Maybe ~5% of ppl who go into ER "move up"... the exits are notoriously the most vast cuz you gain a more transferable fundamental investing skillset/mindset. Coupled with your IB deal experience and MBA it seems like this would open doors into the jobs you'd really want on the buyside in AM or at a HF. After barely even a year on the job, with your background, you'd be getting looks from HHs. I'd lift that offer if I were you.

Also, ER isn't dying necessarily that's a misinformed take. Broadly its shrinking as the BB firms that post-MFiD can't receive the degree of comp for their services, it's becoming less core to their business. But, this actually is an opportunity for the Pipers/Cowans: Corporate Access and Research Coverage is a fundamental market need and these types of shops are gaining share while becoming relevant in Mid-cap/Large-Cap names.
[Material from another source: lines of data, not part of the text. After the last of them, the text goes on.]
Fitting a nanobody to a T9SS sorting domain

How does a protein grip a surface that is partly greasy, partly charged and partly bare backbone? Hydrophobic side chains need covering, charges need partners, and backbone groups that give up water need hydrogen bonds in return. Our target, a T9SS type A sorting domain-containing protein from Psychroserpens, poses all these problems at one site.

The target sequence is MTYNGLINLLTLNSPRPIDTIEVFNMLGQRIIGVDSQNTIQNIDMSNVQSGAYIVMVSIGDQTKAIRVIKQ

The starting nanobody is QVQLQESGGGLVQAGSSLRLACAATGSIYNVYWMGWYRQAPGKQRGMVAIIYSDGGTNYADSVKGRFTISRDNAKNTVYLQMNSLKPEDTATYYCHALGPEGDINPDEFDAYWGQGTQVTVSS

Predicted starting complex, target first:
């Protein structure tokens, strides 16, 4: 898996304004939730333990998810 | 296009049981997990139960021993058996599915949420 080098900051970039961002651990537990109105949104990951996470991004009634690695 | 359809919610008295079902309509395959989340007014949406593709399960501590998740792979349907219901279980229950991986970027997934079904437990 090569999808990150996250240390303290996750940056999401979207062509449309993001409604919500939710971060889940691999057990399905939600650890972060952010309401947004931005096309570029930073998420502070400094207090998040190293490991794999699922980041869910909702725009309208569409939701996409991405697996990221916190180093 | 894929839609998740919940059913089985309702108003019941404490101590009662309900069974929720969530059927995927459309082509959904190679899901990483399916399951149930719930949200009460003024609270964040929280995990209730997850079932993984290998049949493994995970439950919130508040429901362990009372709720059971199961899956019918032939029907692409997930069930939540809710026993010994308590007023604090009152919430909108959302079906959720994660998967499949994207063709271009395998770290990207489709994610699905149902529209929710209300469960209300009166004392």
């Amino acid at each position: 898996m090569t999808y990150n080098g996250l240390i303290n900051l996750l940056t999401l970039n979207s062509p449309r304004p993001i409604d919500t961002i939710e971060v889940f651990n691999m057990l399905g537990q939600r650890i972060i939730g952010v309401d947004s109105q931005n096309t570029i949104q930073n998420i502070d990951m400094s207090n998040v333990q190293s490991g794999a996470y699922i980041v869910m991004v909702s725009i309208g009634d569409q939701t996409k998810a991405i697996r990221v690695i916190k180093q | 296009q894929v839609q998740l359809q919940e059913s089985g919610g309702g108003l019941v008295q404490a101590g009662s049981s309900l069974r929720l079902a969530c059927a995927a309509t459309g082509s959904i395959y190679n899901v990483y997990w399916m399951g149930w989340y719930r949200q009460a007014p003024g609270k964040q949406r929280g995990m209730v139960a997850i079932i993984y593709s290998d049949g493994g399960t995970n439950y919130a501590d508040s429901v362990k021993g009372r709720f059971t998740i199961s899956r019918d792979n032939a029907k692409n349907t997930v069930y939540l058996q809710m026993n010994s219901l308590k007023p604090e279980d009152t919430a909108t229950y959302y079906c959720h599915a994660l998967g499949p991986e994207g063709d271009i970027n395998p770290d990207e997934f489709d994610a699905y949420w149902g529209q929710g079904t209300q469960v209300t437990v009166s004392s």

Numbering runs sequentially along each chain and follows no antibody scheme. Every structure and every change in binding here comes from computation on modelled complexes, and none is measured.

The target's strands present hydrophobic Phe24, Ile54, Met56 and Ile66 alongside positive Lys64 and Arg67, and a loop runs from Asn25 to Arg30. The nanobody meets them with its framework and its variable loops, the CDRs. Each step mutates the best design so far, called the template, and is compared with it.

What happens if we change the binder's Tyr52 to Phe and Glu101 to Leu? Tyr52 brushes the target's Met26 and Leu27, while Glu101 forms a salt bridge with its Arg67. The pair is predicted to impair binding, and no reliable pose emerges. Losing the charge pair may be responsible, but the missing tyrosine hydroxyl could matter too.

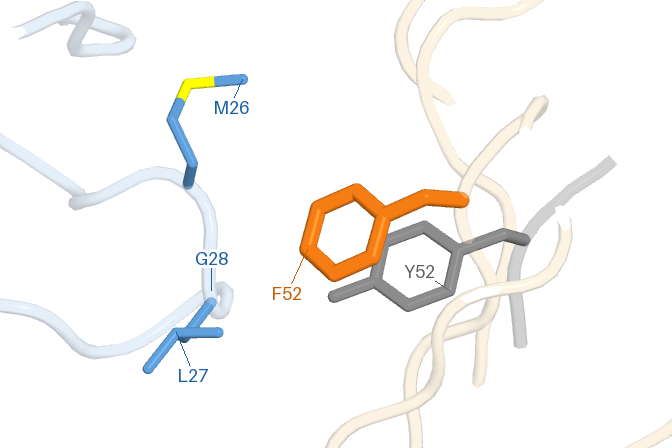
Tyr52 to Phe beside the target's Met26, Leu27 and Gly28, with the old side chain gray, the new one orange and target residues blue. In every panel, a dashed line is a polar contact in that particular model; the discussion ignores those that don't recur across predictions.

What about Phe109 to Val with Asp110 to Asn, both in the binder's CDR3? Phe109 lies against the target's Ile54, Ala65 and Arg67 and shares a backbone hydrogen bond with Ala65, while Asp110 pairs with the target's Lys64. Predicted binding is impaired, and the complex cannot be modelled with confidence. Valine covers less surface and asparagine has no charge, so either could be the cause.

Think of the ER gig as a revolving door with a steady check and benefits in the mean-time.

    • 3
Aug 11, 2019

Real talk alert: Looking at your story the main concern I would have as a hiring manager is that you seem to have bounced around. Moving from role to role, and even from industry to consulting to banking to principal investing. As an objective observer, I have a tough time understanding what you even want to do. This is not a good look and this is what you really need to fix / address. Your resume is what it is, so you need to confront this one head on. Have a story (or multiple stories, depending on who you're talking to) about why this next move and very specifically why it WILL NOT BE just another stepping stone. And this is where I tell you your comment above troubles me because that is exactly how you really are viewing your next move. You really need to stop thinking about the "future" and start thinking about what you are doing right now. Take the job with the ER firm. It's in your industry (A) so the plot arc on your resume makes sense (stay far far away from that fake investment bank you are talking to). Then, put in a solid 4 or 5 years with them and then reassess. You may love your coworkers and the lifestyle and eventually even the money too and end up wanting to stay. Or you may realize your passion is elsewhere. But you absolutely cannot go into situations where you are looking to your next move before you've even gotten in the door. People can sniff that out from a mile away, and frankly so could I, even all the way through a WSO online forum. You are the wide receiver who is looking upfield before the ball is in his hands but then drops it because he isn't paying attention to the job at hand.

Jul 19, 2019

You've received some good advice so far. If I were you, unless you absolutely need the $ / insurance, I'd keep on looking.

Could you go back to your BB bank? If you had to leave due to health reasons, but performed decently in your 1 year there, would they not be willing to have a conversation, even if it's your old bosses putting in a good word for you in another group at the bank?